It's been six months since I decided that a road bike would be a good thing to own. I was doing a lot of mileage on the road on the mountain bike and getting fed up with wearing out knobbly tires on the road. I toyed with the idea of a second set of wheels but you really should use the right tool for the job.

Plus more bicycles is almost always the right answer.

It's mostly been a good experience. The sheer fitness of purpose that a road bike exudes makes it a joy to ride. It is one of the few things I own where it's hard to imagine something better suited to the task at hand. And it shows in the ease with which you can cover the miles. On the mountain bike 30 miles on the road seemed like a pretty decent ride whereas now if I get home and I've done less than 30 miles then I feel a bit let down.

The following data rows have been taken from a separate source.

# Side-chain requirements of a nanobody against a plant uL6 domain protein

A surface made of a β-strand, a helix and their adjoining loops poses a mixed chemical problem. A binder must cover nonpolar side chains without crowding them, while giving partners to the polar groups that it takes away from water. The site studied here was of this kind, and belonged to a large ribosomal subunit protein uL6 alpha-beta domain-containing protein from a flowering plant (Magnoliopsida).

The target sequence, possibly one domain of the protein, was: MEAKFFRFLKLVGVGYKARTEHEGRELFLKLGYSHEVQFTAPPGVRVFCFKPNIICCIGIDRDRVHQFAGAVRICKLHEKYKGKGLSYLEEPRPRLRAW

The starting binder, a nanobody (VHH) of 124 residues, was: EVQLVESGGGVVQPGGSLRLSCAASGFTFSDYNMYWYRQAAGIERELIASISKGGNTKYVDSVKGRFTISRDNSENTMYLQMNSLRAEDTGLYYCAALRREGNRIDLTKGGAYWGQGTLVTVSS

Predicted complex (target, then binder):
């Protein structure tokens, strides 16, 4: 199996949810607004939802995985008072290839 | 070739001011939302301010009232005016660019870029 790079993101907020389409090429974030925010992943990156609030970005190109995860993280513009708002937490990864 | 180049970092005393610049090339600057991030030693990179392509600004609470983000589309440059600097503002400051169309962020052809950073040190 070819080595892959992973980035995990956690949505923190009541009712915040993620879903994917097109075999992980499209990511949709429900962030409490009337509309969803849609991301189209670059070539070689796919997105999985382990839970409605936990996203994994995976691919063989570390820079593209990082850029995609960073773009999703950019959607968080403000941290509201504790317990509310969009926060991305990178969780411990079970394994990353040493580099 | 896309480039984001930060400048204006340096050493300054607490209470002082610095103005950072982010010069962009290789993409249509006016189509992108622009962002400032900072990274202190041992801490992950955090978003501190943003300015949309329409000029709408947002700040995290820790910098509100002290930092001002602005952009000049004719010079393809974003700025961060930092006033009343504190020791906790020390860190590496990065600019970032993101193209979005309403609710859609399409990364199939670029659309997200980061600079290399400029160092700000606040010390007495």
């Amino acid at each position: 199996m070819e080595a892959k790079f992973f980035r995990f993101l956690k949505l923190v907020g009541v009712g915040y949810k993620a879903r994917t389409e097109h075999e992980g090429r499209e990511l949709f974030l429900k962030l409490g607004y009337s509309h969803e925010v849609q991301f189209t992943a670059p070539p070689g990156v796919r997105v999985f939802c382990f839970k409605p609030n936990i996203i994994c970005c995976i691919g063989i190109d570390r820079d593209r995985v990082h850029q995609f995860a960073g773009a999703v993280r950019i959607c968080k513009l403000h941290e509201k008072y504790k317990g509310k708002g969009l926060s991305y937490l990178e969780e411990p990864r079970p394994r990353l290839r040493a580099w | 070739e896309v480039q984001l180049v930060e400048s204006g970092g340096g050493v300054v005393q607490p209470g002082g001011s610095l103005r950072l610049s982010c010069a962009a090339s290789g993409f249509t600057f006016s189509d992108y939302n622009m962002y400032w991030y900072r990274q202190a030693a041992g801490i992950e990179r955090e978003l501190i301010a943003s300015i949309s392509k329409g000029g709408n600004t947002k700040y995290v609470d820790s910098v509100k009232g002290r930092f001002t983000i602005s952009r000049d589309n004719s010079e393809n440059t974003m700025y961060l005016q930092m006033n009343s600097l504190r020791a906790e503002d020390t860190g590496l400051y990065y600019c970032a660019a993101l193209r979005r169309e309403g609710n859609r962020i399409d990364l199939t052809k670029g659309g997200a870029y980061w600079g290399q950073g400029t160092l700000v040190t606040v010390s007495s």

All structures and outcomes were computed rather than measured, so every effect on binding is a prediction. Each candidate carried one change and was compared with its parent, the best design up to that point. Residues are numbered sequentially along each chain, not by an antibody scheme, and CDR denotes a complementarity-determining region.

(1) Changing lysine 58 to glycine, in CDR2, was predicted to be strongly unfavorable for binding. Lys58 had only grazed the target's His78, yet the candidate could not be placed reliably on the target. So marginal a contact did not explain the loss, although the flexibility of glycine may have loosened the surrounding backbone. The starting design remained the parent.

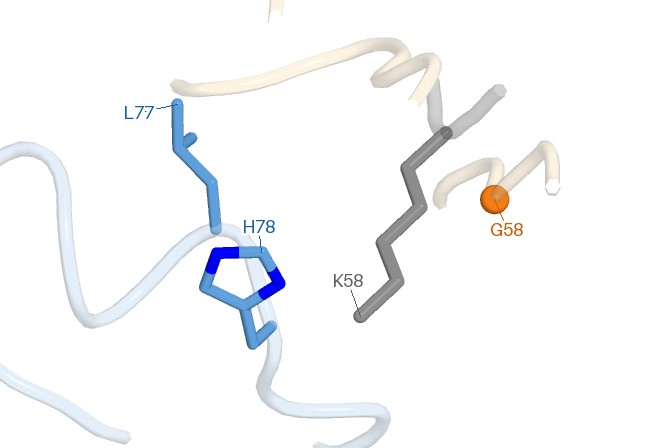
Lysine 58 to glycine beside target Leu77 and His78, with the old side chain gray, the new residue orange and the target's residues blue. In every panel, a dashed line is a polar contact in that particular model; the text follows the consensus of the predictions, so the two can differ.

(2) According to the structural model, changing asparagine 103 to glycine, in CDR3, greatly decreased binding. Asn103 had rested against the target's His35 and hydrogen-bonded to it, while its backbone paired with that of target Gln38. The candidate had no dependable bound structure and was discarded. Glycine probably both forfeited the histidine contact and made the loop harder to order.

I find myself adding in extra loops to rides partly to prolong the ride and partly as I often find the ride's taken less time than I expected so I have the time to go further.

What's also noticeable is that after a couple of hours on the road you don't feel as tired. It's simply much less effort to get the thing going and to keep it going.

The bad is that hills hurt. As soon as the road gets anything like reasonably steep I really begin to suffer. Years of having a mountain bike have acclimatised me the the idea that you always have a lower gear. This is not the case on a road bike. You run out of lower gears alarmingly quickly and after that it's all suffering and brute strength to get yourself to the top. I imagine this is doing wonders for my fitness but it doesn't make it any more pleasant.

On the plus side it does now mean when I'm on the mountain bike most hills seem pretty easy.

A road bike also provides one with an appreciation of how badly maintained many roads are. You do feel all the bumps.

The other bad is that because I bought a low end road bike it came with Shimano Sora Dual Control levers. These are terrible. Normal dual control levers come with the brake lever, which also acts to let you shift up the cassette/chainrings, and behind this a smaller lever behind this to shift down. The brake lever on Sora units functions in the same way but the downshift is via a tiny little release on the side of the unit roughly level with where the brake lever pivot is. This is fine if you are riding on the hoods of the lever: both up and down shifts are equally accessible. If you have your hands on the drops though down shifts are not at all easy to reach. It's an ergonomic disaster. The levers are the only reason I wish I'd spent some more cash and got the next model up. And of course because they are only 8 speed and everything above them is 9 or 10 upgrading would not be cheap.